The first quarter of 2024 witnessed a downward trajectory in POS transaction values, with January showing a slight uptick at N850.09 billion, followed by a decline to N805.05 billion in February and further dropping to N961.86 billion in March. This cumulative drop, amounting to N225.73 billion, contrasts sharply with the same period in 2023, indicating a notable shift in consumer behavior.
Similarly, the volume of POS transactions experienced a significant decline throughout the quarter. Despite an initial rise to 112.78 million transactions in January, volumes fell to 97.57 million in February and further to 103.65 million in March. The total volume for the first quarter of 2024 amounted to 314 million transactions, marking a substantial decrease of 73.81 million compared to the same period in 2023.

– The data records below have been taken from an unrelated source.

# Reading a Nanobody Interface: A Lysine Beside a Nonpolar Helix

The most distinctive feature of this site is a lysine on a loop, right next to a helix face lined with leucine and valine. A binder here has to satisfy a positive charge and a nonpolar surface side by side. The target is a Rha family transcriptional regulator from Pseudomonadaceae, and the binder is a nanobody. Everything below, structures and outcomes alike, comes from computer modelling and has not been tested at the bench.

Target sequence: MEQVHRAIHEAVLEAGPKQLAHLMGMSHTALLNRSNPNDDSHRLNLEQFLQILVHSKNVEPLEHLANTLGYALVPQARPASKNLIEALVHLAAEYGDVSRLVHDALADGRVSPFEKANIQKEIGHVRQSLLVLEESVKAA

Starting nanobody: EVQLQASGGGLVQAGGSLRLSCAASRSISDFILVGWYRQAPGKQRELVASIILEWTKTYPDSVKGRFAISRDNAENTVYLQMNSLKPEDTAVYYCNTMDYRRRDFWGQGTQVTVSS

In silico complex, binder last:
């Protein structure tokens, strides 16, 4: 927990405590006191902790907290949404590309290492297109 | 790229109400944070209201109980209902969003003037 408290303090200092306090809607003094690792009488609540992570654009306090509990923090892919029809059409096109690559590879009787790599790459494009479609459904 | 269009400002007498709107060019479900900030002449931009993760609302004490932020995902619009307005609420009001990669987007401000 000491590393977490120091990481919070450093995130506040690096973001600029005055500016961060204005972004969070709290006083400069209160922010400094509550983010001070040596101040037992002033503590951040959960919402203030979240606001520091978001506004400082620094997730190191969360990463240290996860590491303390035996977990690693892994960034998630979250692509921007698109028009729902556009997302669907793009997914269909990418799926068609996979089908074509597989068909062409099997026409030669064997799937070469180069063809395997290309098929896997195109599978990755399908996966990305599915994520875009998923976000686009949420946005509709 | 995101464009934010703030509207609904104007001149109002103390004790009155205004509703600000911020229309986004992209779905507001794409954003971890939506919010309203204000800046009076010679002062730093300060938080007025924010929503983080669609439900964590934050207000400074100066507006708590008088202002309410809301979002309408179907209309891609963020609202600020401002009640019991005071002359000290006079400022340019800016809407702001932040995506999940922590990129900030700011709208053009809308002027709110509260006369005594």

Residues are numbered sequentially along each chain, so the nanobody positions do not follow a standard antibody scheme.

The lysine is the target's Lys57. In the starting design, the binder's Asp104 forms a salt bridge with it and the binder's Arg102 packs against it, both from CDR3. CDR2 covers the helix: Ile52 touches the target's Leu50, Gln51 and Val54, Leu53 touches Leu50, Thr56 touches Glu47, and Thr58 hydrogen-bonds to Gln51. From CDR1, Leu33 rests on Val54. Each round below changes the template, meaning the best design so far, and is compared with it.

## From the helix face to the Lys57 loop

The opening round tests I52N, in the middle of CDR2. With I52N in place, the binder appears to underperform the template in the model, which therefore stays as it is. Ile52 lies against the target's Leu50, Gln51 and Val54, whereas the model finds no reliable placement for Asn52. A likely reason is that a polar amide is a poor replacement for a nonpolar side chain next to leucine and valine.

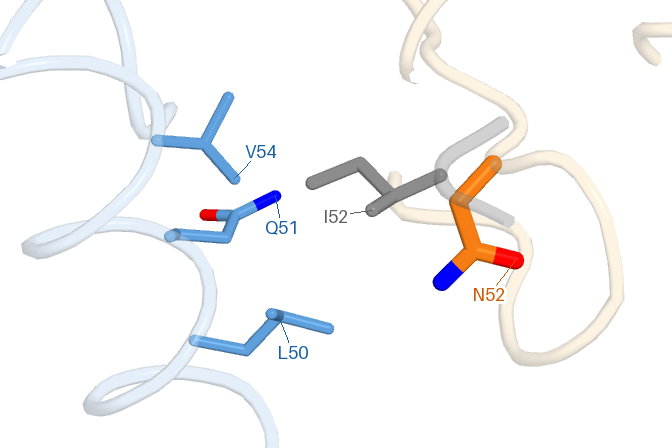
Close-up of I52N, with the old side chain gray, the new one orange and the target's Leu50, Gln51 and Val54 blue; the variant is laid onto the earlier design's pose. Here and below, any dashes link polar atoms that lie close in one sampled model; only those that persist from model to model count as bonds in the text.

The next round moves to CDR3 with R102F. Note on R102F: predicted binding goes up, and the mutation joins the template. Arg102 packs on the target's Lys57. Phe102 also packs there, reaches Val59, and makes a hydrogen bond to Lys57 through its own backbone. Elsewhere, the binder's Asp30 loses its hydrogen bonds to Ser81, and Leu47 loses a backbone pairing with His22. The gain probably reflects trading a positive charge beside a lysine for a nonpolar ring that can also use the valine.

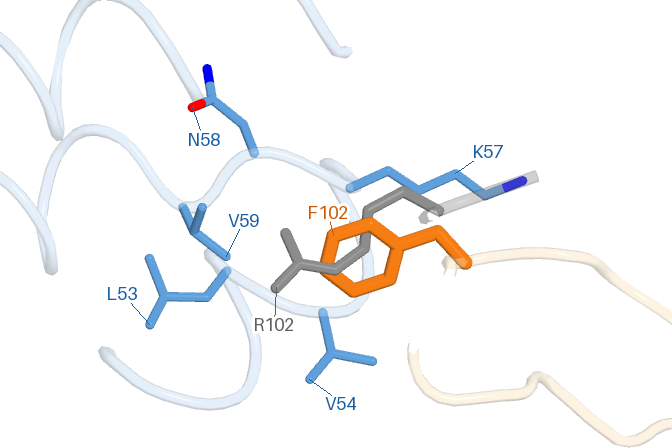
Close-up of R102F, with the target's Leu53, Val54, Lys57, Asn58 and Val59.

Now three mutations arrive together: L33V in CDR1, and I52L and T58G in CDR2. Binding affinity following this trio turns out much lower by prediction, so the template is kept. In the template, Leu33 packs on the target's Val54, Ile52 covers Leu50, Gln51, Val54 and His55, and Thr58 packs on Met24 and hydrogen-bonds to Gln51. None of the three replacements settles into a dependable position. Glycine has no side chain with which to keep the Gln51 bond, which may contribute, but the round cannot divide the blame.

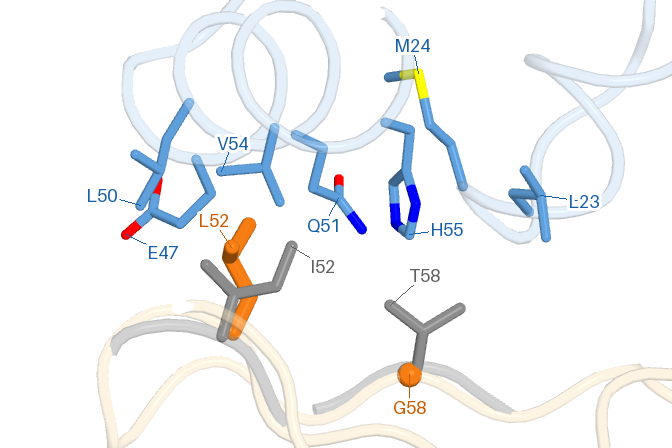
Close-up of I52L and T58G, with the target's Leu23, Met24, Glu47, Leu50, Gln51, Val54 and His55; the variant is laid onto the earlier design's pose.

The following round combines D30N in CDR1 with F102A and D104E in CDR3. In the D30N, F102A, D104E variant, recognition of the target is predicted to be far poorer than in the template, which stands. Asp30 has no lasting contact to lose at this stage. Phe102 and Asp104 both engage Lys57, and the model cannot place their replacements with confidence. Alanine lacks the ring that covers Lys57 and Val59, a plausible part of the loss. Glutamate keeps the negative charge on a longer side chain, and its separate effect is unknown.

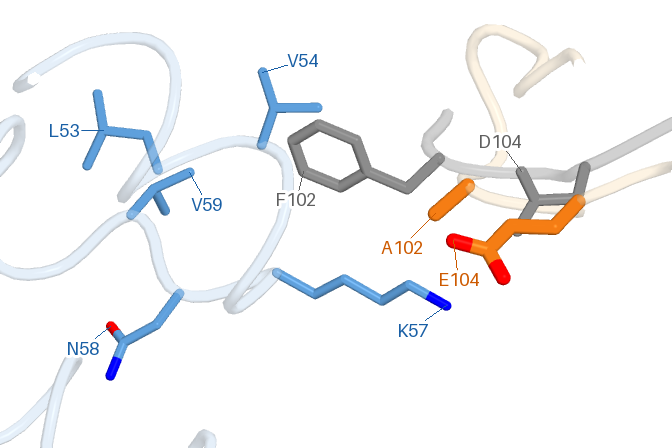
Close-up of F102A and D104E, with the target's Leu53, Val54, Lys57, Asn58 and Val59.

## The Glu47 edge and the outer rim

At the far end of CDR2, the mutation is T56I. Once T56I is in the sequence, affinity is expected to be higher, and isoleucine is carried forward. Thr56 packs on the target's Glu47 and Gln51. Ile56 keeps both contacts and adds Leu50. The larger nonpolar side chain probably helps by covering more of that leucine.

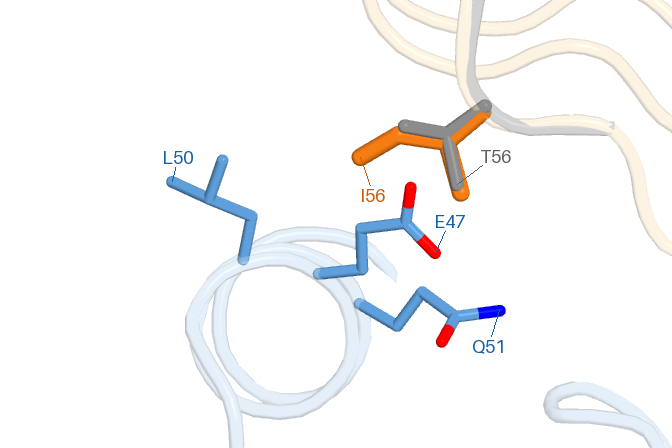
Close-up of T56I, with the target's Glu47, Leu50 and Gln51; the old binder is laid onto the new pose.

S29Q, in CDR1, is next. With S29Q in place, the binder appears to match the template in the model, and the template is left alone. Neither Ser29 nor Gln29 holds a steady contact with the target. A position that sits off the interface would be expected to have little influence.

Interestingly, despite the decline in transaction values and volumes, the registration of POS terminals witnessed an uptrend, increasing by 289,154 from January to March 2024. This growth, representing a 47.02% increase compared to the previous year, suggests continued infrastructure expansion despite reduced usage.
However, the decline in POS transactions coincides with a surge in cash hoarding outside the banking system. CBN data revealed a sharp increase in cash kept at home, with cash outside banks soaring to N3.411 trillion in February 2024, representing a 305% increase from the previous year. This trend of cash retention outside the banking system has deepened, with approximately 92% of all currency in circulation in February 2024 being held outside banks.
The rise in cash hoarding alongside the decline in POS transactions underscores a notable shift in consumer behavior, possibly influenced by lingering effects of the cash scarcity challenges experienced in the previous year. While cashless transactions witnessed a setback, the infrastructure for digital payments continues to expand, reflecting a period of adjustment and recalibration in consumer preferences.
The CBN’s clarification dispels any confusion and emphasizes the importance of accurate information dissemination to maintain confidence in the financial system. As Nigeria navigates through these changing dynamics, stakeholders will need to adapt strategies to address evolving consumer preferences and ensure the resilience of the financial sector.